What to do » Using the data below, output a verbatim copy of the lines between the one holding "Designer: True, by" and the one holding "Phe100Tyr and Asp104Arg, overlaid", inclusive, without any pictures.
*** Opening of Given entries ***
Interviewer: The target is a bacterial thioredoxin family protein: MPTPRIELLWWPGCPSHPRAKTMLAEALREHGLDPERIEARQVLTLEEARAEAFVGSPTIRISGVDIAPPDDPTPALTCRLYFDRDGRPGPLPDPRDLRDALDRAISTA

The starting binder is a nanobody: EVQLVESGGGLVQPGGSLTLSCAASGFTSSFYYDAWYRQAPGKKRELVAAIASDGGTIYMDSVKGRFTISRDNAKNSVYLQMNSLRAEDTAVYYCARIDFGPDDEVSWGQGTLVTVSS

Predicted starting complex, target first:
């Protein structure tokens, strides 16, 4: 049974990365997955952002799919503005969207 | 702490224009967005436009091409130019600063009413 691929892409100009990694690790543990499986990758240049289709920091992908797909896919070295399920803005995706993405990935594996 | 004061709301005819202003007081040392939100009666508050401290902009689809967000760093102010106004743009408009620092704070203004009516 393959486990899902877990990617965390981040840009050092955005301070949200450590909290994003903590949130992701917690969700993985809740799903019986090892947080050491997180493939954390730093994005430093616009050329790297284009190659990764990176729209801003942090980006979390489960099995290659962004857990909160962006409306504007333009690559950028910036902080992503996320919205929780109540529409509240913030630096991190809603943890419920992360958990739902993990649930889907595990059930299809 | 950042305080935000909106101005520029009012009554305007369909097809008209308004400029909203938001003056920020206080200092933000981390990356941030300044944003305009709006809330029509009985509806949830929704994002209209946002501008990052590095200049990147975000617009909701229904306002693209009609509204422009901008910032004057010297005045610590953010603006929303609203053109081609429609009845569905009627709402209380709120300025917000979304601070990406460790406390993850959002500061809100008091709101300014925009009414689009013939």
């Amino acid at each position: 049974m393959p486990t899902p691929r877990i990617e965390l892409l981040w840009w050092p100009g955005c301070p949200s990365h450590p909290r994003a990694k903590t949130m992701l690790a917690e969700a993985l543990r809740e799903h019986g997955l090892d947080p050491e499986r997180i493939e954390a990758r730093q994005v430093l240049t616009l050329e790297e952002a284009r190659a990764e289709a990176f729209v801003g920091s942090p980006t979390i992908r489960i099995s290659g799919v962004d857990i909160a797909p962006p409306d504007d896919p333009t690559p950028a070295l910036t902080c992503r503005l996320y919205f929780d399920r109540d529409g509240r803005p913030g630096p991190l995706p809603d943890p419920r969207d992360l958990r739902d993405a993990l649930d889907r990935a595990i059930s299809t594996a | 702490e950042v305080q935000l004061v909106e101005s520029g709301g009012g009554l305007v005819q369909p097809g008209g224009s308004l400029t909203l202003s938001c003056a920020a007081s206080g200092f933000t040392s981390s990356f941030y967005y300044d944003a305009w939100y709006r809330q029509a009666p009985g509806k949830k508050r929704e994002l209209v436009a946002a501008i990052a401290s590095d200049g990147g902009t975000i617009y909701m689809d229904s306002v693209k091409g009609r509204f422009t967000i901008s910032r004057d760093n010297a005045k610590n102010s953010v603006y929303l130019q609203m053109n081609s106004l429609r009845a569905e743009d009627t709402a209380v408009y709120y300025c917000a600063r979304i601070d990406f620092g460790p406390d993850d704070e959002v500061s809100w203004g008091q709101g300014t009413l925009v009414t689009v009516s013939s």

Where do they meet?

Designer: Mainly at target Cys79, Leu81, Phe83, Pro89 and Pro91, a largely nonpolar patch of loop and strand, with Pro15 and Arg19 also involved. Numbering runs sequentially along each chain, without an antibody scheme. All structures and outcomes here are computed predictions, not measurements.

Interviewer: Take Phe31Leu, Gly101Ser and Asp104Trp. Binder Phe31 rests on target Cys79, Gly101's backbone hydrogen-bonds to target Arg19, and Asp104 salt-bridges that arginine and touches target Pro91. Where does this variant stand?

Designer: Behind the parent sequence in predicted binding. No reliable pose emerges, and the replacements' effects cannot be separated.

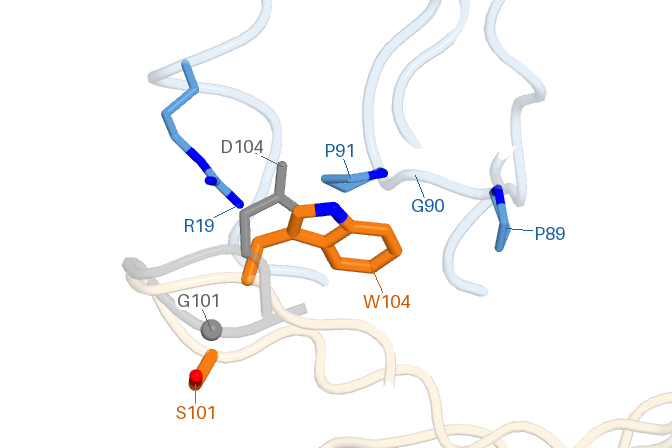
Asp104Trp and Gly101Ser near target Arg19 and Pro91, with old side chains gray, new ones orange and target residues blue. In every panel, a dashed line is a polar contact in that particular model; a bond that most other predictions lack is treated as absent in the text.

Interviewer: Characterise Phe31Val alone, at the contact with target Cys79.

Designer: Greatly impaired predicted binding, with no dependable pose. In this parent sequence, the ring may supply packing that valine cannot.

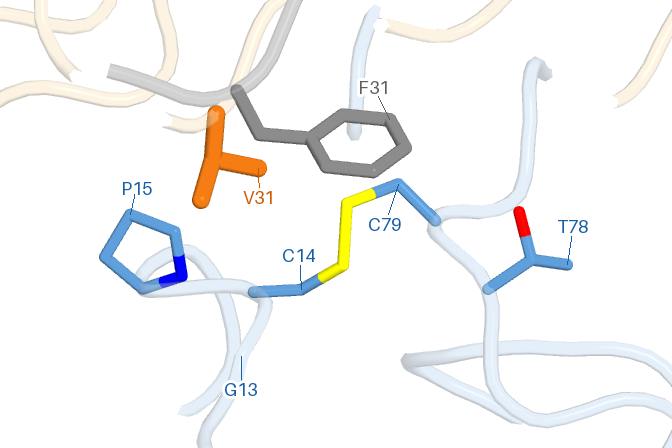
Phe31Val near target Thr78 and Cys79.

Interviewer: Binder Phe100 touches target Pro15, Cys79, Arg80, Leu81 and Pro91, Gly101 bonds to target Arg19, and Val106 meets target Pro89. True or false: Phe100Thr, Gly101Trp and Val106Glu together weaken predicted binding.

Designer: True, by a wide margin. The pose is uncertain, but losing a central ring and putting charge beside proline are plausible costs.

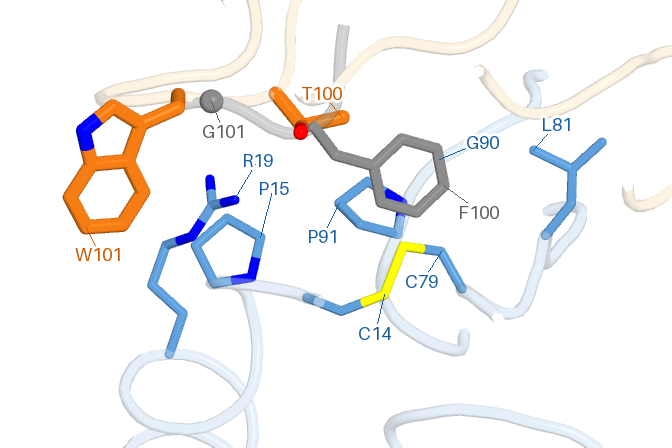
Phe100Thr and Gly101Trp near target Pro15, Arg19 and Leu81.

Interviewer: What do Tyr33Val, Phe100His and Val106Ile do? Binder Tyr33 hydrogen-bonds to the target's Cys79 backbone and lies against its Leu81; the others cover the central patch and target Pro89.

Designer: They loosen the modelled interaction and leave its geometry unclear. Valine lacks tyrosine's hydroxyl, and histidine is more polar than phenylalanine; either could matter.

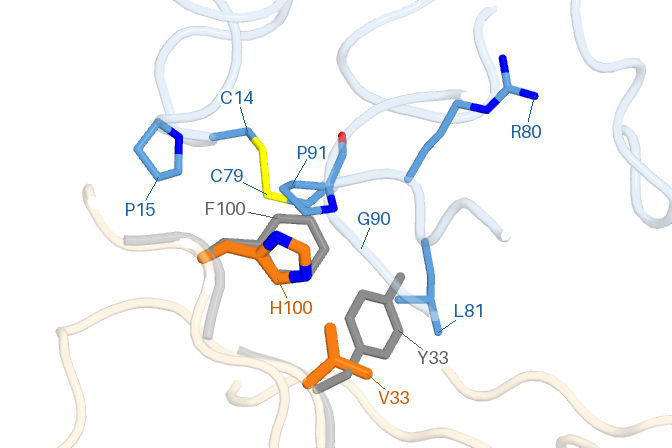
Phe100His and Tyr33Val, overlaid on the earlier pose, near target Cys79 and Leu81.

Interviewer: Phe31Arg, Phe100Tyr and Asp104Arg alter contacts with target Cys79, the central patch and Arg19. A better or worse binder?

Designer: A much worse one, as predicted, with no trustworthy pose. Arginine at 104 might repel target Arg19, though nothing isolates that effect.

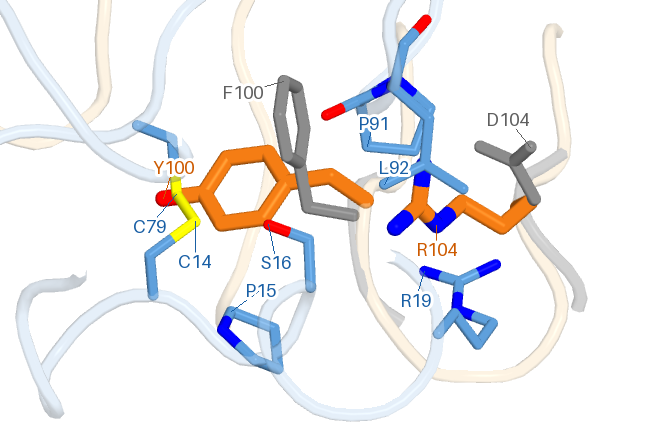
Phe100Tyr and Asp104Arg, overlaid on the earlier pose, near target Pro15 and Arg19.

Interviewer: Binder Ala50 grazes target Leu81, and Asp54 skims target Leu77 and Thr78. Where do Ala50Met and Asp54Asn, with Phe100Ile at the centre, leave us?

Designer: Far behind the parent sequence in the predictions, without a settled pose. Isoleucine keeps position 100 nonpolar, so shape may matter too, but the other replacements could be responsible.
*** Close of Given entries ***
*** Opening of Given entries ***
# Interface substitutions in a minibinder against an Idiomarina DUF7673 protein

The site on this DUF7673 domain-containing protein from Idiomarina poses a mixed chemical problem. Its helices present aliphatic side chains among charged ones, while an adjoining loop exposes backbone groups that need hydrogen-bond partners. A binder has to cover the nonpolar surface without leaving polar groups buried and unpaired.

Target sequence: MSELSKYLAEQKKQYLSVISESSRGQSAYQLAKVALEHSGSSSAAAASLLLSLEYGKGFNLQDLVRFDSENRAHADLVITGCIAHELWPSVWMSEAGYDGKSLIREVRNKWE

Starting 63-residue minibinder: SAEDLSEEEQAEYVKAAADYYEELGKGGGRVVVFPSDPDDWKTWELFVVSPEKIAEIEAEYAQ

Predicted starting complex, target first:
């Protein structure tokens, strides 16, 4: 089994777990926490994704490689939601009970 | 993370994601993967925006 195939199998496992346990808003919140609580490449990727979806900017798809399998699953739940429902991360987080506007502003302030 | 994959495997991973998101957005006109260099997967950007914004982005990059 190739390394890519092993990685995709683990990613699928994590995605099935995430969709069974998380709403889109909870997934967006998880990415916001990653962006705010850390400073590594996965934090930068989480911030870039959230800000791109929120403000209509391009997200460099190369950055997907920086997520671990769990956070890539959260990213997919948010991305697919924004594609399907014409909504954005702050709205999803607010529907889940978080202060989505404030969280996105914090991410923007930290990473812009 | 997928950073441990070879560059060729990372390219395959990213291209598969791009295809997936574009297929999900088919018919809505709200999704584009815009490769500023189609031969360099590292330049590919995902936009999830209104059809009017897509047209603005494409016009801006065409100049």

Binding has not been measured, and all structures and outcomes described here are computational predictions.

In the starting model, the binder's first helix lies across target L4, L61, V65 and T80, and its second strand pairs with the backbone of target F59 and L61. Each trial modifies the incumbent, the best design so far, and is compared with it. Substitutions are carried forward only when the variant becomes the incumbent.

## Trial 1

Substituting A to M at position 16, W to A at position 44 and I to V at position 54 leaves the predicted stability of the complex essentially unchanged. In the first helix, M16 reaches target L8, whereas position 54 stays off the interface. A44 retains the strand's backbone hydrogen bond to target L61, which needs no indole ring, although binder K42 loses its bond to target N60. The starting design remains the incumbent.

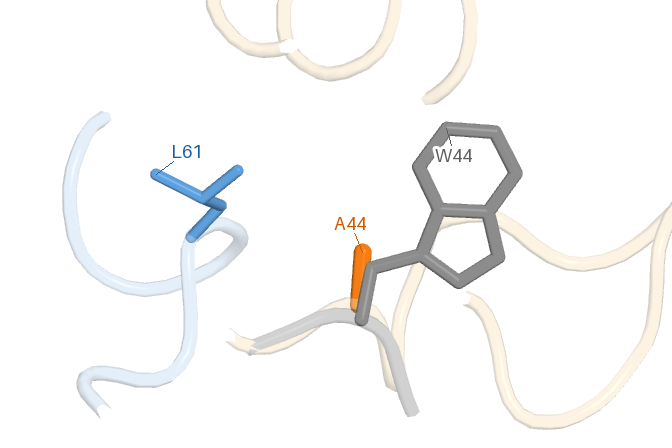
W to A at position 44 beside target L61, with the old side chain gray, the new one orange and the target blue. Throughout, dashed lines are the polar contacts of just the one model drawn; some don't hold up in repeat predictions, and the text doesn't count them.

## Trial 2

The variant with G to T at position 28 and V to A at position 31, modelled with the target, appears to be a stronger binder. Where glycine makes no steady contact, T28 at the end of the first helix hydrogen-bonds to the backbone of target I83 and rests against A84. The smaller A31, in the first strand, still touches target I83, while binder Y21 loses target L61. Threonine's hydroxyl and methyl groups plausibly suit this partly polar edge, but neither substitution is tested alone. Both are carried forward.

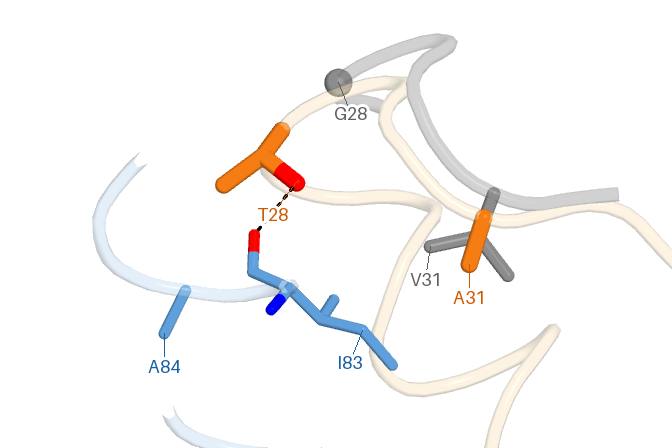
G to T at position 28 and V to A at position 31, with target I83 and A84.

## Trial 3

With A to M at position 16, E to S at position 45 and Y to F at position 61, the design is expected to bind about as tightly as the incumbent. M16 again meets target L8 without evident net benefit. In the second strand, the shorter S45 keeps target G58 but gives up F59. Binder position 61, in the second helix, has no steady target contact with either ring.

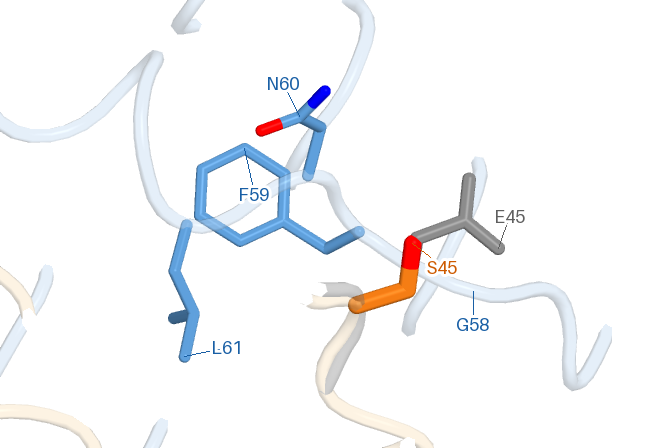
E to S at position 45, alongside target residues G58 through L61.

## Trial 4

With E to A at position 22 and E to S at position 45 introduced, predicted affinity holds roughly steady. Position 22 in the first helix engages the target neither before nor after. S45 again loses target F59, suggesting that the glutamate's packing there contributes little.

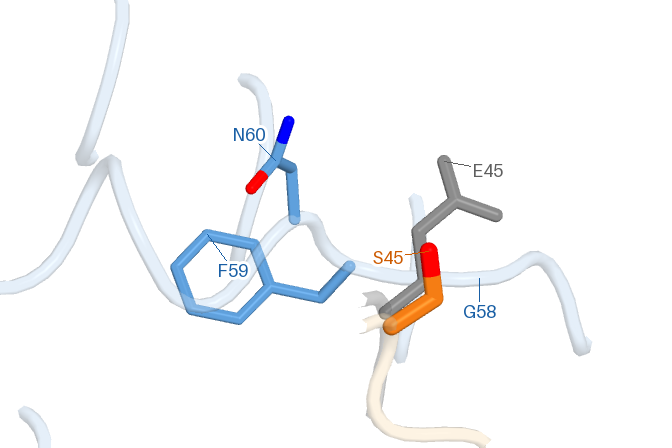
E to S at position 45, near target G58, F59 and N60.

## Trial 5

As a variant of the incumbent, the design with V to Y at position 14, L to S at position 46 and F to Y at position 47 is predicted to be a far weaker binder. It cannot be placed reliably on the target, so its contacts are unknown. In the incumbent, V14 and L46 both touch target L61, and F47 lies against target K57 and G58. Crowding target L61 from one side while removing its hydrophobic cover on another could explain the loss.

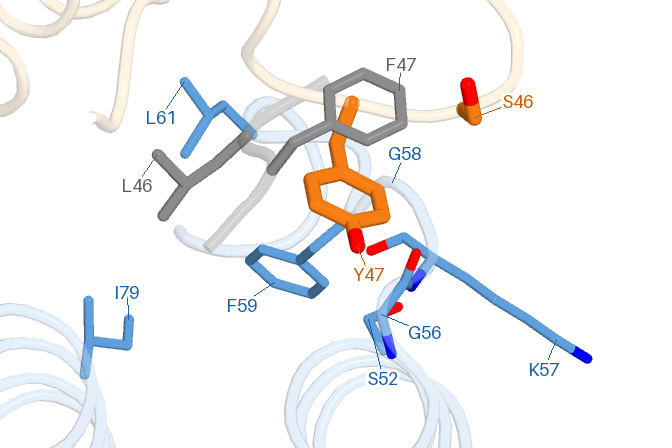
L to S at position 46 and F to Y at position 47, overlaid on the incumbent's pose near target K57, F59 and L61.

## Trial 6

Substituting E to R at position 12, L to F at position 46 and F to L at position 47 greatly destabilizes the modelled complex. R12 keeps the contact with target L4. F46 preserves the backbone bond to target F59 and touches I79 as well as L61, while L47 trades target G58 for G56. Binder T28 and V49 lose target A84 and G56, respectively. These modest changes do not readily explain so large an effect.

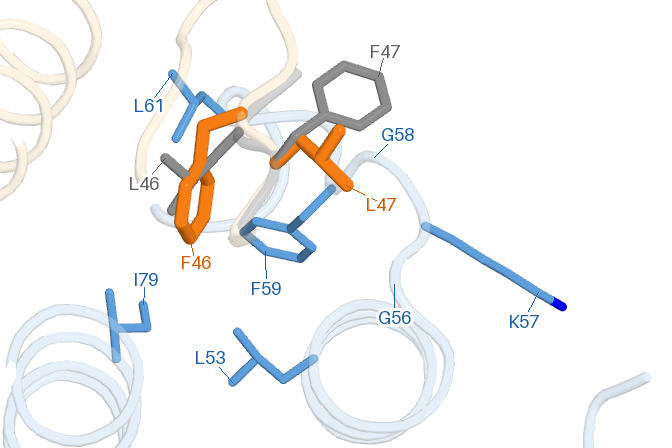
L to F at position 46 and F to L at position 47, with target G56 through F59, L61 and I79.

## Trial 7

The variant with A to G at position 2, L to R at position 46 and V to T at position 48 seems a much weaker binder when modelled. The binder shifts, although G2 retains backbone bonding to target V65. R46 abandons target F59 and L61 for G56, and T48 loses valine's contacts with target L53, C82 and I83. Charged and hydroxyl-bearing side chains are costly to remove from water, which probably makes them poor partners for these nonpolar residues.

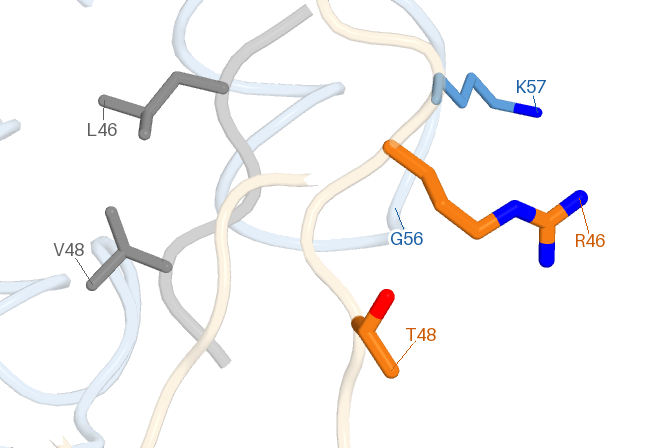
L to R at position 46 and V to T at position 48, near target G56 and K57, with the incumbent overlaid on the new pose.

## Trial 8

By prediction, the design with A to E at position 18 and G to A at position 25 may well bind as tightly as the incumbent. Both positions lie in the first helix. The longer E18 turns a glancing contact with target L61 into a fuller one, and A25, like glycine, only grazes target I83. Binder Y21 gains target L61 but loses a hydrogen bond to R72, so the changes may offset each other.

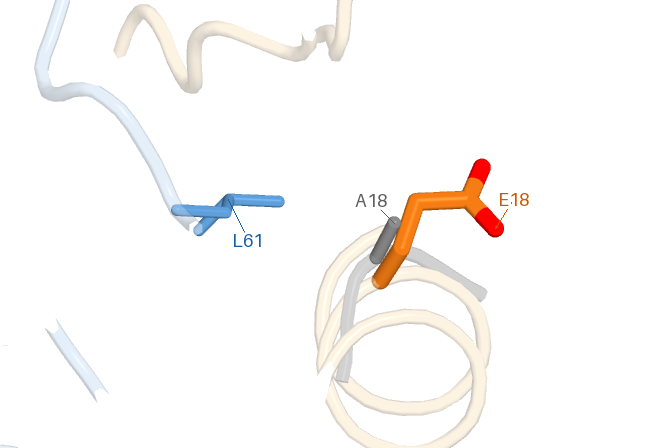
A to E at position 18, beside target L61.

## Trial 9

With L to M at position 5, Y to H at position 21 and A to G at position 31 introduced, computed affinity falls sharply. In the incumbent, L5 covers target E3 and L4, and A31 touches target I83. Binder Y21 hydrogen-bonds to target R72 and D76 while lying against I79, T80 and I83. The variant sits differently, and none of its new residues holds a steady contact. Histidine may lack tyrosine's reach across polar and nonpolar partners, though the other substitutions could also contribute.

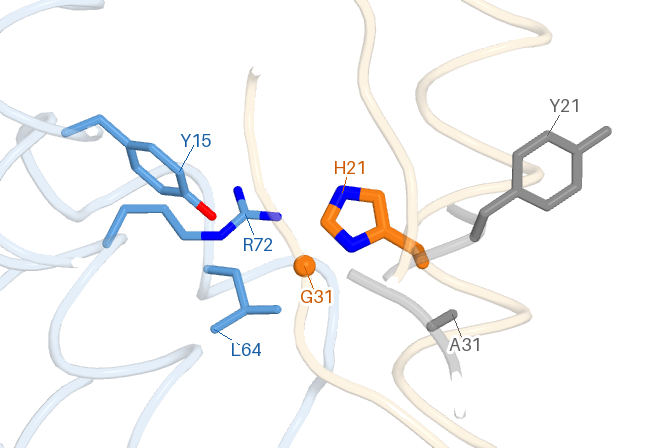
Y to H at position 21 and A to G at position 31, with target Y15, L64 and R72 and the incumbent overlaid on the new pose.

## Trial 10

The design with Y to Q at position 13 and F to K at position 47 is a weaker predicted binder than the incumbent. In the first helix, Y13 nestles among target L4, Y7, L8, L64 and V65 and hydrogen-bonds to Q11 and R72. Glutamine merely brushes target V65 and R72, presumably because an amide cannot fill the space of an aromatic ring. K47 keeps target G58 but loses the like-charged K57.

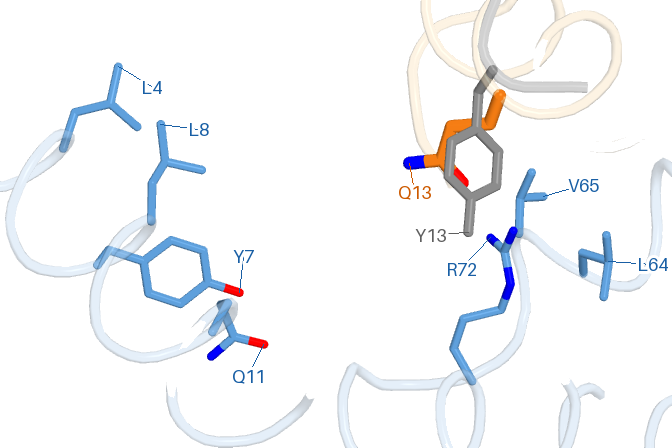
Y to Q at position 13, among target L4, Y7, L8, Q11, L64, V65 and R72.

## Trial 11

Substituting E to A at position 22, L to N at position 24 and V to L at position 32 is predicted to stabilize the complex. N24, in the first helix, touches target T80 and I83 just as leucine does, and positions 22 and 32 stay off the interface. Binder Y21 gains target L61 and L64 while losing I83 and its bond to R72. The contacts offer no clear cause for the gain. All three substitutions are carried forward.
*** Close of Given entries ***
Output below »
Designer: True, by a wide margin. The pose is uncertain, but losing a central ring and putting charge beside proline are plausible costs.

Phe100Thr and Gly101Trp near target Pro15, Arg19 and Leu81.

Interviewer: What do Tyr33Val, Phe100His and Val106Ile do? Binder Tyr33 hydrogen-bonds to the target's Cys79 backbone and lies against its Leu81; the others cover the central patch and target Pro89.

Designer: They loosen the modelled interaction and leave its geometry unclear. Valine lacks tyrosine's hydroxyl, and histidine is more polar than phenylalanine; either could matter.

Phe100His and Tyr33Val, overlaid on the earlier pose, near target Cys79 and Leu81.

Interviewer: Phe31Arg, Phe100Tyr and Asp104Arg alter contacts with target Cys79, the central patch and Arg19. A better or worse binder?

Designer: A much worse one, as predicted, with no trustworthy pose. Arginine at 104 might repel target Arg19, though nothing isolates that effect.

Phe100Tyr and Asp104Arg, overlaid on the earlier pose, near target Pro15 and Arg19.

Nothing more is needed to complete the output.